In 1988, President Ronald Reagan nominated Lauro Cavazos (kah-VAH’-zohs) to be secretary of education; Cavazos became the first Hispanic to serve in the Cabinet.

In 1995, Jerry Garcia, lead singer of the Grateful Dead, died in Forest Knolls, California, of a heart attack at age 53.

In 2004, Oklahoma City bombing conspirator Terry Nichols, addressing a court for the first time, asked victims of the blast for forgiveness as a judge sentenced him to 161 consecutive life sentences.

Ten years ago: President Barack Obama flew to Guadalajara, Mexico, for a two-day speed summit with Mexican President Felipe Calderon (fay-LEE’-pay kahl-duh-ROHN’) and Canadian Prime Minister Stephen Harper. Iraqi authorities arrested British contractor Danny Fitzsimons in the shooting deaths of two co-workers in Baghdad’s protected Green Zone. (Fitzsimons was convicted by an Iraqi court in 2011 and sentenced to 20 years in prison.)

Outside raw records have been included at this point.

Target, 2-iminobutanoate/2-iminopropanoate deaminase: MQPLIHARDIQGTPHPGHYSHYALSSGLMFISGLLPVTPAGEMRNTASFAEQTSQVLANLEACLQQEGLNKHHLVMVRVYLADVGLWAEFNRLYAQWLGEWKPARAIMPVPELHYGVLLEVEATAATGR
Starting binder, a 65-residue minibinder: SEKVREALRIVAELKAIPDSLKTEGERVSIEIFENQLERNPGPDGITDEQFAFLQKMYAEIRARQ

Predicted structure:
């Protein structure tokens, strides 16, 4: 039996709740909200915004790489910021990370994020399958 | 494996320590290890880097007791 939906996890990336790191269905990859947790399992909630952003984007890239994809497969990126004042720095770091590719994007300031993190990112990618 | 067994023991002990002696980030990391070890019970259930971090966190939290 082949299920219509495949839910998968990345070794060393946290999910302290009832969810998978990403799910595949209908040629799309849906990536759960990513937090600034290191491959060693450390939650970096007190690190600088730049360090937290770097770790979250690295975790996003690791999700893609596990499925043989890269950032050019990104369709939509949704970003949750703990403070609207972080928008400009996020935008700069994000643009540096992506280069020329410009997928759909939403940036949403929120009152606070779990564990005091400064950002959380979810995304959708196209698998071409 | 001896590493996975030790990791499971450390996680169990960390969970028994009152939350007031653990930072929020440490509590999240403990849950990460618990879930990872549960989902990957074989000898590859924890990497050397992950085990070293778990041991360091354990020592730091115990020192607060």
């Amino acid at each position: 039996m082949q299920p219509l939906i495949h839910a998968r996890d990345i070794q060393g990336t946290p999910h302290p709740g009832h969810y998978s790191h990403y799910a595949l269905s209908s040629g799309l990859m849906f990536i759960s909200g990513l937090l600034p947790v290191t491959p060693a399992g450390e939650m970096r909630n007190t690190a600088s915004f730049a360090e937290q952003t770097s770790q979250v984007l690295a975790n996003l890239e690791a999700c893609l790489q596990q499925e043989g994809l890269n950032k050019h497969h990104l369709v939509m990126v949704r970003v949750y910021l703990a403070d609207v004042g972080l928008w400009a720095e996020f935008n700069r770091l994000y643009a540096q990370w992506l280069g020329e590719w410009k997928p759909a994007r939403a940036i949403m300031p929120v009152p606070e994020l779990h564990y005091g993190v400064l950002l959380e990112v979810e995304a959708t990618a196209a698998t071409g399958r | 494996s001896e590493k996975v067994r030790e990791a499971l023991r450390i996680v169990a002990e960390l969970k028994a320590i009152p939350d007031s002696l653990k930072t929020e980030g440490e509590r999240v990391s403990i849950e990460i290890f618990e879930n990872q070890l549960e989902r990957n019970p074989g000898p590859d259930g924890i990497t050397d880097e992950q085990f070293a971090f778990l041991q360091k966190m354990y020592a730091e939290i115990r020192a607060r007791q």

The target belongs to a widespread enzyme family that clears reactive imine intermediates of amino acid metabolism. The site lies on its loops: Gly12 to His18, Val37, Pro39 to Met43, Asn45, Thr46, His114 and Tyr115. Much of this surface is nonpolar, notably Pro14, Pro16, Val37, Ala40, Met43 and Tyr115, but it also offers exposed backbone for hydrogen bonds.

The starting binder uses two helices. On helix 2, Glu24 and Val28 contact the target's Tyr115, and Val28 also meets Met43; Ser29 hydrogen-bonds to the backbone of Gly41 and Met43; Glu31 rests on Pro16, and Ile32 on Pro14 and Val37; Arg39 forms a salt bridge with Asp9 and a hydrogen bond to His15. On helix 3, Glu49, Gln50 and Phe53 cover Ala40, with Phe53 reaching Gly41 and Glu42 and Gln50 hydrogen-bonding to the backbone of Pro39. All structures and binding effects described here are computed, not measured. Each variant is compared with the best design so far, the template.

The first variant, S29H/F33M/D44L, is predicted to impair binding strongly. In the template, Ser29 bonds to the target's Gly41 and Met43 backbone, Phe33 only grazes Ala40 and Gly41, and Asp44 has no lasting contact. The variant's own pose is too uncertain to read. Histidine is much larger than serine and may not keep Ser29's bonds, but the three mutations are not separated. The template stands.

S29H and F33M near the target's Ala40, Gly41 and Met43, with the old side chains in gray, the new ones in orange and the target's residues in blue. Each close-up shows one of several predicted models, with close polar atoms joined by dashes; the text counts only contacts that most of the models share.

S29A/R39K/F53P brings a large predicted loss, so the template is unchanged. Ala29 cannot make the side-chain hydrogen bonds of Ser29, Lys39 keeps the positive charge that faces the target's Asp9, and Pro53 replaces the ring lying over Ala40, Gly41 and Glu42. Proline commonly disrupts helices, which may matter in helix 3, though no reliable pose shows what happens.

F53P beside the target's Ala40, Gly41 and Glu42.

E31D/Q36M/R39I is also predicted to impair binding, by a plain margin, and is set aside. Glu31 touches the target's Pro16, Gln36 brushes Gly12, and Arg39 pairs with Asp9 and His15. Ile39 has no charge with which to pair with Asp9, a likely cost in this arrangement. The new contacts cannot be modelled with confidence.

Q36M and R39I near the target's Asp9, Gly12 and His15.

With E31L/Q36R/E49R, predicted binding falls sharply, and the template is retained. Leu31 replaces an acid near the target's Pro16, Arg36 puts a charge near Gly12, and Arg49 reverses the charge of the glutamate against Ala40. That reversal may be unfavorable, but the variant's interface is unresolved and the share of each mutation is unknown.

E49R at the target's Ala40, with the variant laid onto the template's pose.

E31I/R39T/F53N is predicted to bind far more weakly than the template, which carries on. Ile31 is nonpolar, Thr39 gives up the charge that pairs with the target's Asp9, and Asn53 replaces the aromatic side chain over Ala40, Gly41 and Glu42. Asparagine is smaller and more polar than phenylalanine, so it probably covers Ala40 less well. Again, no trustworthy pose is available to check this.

Five years ago: Michael Brown Jr., an unarmed 18-year-old black man, was shot to death by a police officer following an altercation in Ferguson, Missouri; Brown’s death led to sometimes-violent protests in Ferguson and other U.S. cities, spawning a national “Black Lives Matter” movement.

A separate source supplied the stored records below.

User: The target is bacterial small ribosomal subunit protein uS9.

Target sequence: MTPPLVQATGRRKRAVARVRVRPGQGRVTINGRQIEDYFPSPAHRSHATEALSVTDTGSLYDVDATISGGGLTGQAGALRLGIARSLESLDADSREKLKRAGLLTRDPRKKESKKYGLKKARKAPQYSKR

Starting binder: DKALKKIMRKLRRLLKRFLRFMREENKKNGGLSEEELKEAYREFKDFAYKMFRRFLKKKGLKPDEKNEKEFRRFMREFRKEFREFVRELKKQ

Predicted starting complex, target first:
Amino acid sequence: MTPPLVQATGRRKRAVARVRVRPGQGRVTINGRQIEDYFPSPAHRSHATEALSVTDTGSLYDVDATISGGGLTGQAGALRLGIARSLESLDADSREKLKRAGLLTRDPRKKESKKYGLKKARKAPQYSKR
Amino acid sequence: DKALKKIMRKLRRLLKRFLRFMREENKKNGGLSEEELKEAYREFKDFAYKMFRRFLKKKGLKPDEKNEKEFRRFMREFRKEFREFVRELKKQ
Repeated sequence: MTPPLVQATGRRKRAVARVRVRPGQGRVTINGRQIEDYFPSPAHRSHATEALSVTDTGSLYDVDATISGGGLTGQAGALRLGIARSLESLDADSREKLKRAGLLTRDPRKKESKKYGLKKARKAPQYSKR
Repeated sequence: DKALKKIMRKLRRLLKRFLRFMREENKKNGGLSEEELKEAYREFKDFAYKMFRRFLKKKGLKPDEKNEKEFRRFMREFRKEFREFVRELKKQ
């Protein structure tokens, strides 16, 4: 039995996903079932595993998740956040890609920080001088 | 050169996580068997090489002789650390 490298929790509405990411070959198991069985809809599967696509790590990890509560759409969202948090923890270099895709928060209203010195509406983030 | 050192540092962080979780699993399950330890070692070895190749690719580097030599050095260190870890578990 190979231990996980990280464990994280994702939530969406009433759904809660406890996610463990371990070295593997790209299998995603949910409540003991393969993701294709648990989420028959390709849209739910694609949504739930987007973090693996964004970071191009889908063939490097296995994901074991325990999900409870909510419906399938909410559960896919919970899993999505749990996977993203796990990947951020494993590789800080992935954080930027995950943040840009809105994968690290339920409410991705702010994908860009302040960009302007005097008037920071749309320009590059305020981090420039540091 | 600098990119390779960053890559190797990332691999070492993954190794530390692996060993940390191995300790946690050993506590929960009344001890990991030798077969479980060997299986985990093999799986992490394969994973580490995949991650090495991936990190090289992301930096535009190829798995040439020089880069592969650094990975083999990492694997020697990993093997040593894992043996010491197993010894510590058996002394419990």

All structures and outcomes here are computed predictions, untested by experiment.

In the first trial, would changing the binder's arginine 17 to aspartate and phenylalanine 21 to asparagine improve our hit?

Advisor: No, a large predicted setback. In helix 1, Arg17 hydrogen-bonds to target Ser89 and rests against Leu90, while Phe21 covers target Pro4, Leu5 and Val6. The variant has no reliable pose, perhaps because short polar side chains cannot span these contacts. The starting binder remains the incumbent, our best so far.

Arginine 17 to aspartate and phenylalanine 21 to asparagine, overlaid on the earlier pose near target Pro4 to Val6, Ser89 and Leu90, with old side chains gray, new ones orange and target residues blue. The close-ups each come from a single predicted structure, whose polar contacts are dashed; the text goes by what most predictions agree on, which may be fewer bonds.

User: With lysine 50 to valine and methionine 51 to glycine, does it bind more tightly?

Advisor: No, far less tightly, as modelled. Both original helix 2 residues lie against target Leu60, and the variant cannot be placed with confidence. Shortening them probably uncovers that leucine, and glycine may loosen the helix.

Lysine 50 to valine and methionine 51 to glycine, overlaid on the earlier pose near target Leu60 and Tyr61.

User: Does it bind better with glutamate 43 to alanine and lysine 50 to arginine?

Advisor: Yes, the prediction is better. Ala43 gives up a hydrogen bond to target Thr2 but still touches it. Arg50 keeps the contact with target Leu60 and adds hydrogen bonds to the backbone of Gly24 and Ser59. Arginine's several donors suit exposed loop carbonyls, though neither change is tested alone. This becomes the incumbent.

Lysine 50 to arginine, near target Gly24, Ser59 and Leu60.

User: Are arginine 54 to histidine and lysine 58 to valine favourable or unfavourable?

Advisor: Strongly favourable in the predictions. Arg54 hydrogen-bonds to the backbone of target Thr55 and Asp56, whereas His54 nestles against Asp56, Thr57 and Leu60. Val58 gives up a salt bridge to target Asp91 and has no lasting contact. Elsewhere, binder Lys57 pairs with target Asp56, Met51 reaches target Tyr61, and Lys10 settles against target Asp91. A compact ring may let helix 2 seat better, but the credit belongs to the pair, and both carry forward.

One year ago: Vice President Mike Pence announced plans for a new, separate U.S. Space Force as a sixth military service by 2020. The parents of first lady Melania Trump were sworn in as U.S. citizens; they had been living in the country as permanent residents. Player demonstrations again took place at several early NFL preseason games, with two Philadelphia Eagles players raising their fists during the national anthem. Evacuation orders expanded to 20,000 as a wildfire that had been intentionally set moved perilously close to homes in Southern California.